**TASK PROMPT**. When a line in the data below includes "first", count it; then give only the total.

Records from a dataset
Segment Open
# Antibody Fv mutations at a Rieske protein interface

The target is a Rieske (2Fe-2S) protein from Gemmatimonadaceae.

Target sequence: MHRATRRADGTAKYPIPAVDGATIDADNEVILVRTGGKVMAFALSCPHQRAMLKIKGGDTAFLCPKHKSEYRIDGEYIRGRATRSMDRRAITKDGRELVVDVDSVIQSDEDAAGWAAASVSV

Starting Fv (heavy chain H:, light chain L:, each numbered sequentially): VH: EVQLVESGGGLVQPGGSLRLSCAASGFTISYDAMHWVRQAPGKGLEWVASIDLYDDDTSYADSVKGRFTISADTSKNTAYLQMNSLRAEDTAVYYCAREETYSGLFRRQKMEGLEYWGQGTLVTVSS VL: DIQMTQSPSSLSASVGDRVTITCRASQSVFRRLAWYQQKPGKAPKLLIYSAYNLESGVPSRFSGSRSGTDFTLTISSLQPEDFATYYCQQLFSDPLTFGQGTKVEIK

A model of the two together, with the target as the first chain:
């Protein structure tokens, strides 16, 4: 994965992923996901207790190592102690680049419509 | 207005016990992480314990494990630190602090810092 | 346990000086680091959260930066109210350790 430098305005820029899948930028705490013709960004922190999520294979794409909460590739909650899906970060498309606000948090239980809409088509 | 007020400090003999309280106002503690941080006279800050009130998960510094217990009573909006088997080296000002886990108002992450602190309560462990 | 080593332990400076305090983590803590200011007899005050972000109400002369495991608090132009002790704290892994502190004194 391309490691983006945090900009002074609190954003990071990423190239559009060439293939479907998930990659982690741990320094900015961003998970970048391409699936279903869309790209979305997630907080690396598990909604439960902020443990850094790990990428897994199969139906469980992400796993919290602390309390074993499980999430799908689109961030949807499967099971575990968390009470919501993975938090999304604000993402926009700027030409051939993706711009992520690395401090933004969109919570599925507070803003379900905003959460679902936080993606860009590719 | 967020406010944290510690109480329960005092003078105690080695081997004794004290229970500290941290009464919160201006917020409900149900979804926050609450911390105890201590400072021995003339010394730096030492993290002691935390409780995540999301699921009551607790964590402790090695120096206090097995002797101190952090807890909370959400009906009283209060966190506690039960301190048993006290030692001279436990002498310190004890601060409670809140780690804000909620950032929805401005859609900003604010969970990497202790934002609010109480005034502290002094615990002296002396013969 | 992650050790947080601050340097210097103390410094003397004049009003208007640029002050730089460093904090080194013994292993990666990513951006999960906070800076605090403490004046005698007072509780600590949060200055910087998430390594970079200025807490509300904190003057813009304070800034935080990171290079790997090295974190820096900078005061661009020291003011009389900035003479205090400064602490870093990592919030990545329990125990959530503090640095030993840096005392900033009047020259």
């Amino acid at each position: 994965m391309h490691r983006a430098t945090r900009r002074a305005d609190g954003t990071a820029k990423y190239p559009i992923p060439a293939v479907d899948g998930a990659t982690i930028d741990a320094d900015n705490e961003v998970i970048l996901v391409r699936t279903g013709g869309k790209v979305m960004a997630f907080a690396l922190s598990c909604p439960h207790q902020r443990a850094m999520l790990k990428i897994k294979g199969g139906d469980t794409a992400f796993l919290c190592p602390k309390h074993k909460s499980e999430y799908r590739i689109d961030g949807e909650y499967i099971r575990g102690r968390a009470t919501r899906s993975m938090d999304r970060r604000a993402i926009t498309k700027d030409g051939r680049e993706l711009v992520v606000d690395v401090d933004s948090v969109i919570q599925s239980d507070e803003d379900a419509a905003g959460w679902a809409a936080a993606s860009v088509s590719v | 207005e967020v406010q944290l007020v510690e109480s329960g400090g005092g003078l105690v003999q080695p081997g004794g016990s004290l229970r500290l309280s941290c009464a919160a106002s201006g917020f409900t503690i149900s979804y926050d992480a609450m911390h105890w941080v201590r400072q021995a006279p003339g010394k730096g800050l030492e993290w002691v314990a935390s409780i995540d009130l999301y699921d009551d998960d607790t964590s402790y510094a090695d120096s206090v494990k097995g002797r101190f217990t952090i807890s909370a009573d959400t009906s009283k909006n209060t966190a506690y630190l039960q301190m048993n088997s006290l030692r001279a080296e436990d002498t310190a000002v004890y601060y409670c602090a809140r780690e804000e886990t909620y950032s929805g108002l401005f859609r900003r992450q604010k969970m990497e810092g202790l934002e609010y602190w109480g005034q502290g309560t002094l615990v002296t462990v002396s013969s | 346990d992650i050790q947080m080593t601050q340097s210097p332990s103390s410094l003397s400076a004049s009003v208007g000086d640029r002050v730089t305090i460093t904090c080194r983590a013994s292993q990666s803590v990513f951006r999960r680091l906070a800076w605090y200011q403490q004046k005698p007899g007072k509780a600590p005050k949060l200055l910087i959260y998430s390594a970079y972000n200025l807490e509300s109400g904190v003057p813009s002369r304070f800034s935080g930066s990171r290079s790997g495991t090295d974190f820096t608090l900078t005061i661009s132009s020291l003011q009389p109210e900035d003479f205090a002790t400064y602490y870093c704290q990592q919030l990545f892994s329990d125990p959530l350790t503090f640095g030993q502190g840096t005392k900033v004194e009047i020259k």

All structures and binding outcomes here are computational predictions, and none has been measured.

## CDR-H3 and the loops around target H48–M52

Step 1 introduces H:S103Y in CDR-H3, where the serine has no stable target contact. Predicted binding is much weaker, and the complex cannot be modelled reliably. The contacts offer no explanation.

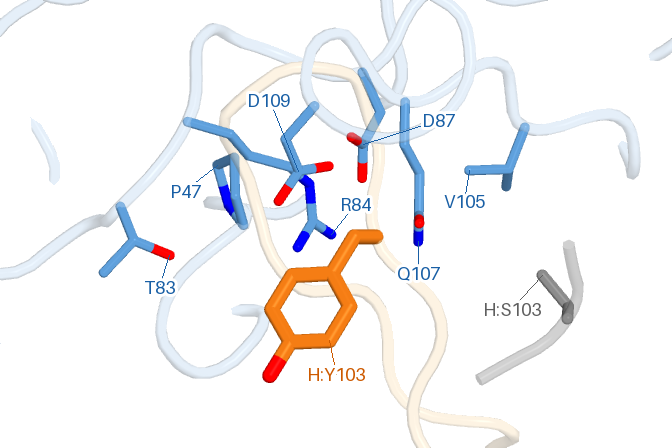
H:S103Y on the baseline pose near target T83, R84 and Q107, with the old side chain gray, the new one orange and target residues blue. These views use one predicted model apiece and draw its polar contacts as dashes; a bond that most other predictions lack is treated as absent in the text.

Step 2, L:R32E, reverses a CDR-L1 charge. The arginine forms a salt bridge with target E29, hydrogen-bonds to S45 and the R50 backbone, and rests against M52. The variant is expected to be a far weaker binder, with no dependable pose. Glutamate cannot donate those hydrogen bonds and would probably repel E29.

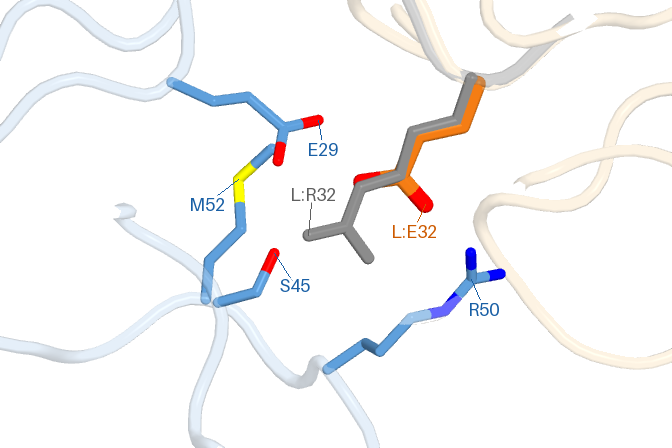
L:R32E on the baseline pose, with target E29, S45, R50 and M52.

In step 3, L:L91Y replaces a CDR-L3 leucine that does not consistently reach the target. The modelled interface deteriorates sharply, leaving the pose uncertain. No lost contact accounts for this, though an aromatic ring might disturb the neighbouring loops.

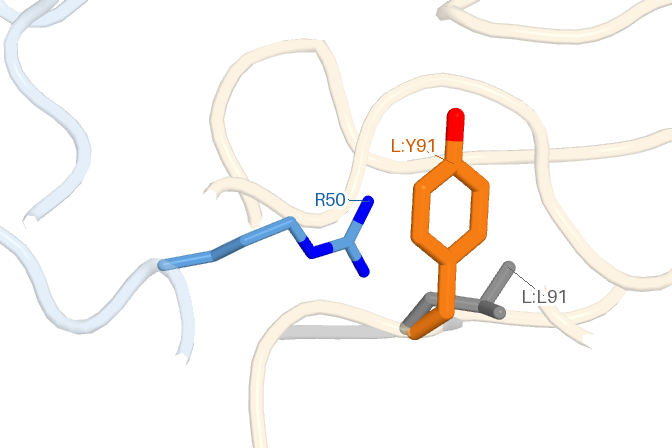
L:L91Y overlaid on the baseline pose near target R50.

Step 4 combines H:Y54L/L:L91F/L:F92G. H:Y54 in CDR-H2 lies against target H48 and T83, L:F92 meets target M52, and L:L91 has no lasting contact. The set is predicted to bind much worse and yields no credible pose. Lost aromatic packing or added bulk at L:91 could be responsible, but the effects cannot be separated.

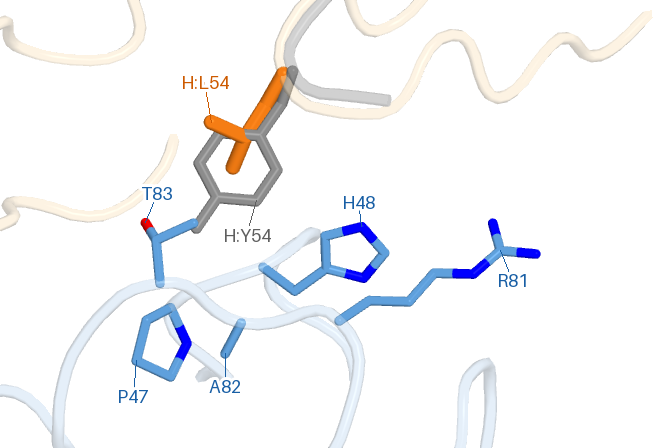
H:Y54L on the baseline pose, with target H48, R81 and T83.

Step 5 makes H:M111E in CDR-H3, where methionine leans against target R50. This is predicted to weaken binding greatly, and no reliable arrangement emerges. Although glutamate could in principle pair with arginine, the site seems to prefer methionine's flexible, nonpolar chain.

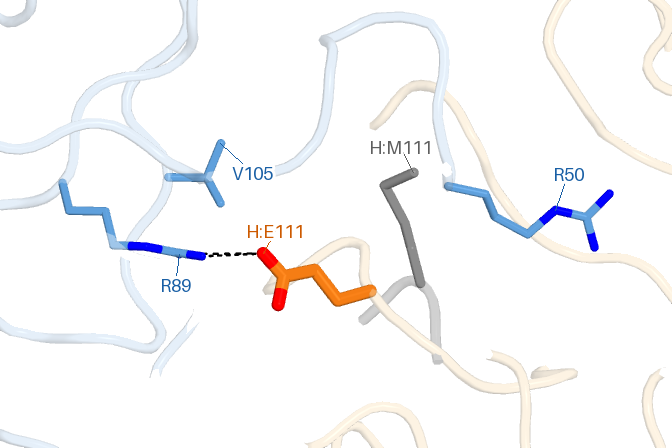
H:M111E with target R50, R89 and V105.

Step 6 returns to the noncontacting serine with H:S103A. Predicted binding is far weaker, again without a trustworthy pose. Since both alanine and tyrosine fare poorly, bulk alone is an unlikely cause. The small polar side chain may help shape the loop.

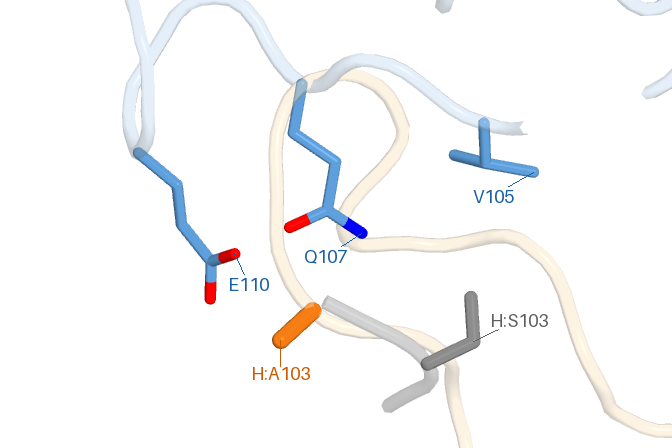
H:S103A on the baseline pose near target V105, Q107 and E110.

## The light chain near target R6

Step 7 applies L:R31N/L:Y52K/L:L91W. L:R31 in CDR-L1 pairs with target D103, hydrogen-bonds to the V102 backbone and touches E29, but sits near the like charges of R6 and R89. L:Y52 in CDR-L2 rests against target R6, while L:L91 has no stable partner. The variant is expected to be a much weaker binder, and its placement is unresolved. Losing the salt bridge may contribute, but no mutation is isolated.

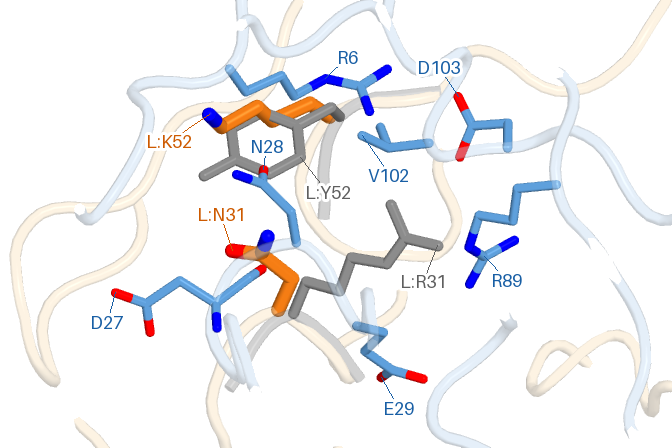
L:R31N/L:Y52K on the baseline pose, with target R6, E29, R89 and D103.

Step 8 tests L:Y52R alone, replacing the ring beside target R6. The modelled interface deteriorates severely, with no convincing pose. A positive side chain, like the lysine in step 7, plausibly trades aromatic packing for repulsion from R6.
Segment Closed
Segment Open
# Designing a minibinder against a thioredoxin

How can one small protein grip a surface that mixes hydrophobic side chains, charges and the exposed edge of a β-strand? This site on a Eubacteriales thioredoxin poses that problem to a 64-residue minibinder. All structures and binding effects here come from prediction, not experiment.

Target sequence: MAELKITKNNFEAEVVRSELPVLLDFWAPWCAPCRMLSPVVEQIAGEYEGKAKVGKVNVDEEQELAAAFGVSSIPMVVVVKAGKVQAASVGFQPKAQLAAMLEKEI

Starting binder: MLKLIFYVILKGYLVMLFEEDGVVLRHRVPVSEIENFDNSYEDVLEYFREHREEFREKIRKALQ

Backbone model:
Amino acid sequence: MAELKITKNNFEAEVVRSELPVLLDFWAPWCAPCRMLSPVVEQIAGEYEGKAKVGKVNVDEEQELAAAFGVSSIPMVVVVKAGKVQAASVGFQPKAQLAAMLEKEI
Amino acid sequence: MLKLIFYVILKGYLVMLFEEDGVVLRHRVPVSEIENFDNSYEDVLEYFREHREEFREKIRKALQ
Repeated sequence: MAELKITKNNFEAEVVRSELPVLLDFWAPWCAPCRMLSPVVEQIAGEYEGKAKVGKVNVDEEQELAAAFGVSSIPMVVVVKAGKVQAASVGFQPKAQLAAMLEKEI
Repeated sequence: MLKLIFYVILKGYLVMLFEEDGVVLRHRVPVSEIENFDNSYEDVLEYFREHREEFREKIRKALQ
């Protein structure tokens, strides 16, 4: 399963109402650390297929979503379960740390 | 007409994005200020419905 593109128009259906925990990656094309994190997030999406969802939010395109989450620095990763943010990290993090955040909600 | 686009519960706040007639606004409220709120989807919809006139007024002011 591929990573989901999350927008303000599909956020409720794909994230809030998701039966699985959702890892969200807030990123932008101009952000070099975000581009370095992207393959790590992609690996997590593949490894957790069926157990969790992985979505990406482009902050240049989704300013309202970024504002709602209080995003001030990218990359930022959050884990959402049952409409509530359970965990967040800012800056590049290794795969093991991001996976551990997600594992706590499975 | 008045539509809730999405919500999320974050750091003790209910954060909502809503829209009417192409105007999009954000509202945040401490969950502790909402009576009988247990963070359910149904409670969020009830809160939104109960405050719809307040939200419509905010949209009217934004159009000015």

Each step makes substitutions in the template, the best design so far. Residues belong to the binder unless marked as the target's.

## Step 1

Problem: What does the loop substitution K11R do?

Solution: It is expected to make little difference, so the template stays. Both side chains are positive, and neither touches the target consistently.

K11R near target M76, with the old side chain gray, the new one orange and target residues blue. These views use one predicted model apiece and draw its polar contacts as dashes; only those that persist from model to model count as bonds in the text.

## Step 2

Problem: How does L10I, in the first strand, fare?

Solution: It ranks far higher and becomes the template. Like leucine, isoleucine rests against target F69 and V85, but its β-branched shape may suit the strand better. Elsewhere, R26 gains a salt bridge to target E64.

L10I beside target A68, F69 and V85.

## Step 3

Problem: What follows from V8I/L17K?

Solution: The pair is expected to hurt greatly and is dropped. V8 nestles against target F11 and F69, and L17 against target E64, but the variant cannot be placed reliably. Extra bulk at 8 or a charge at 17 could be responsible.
Segment Closed
**EXPECTED ANSWER**. 2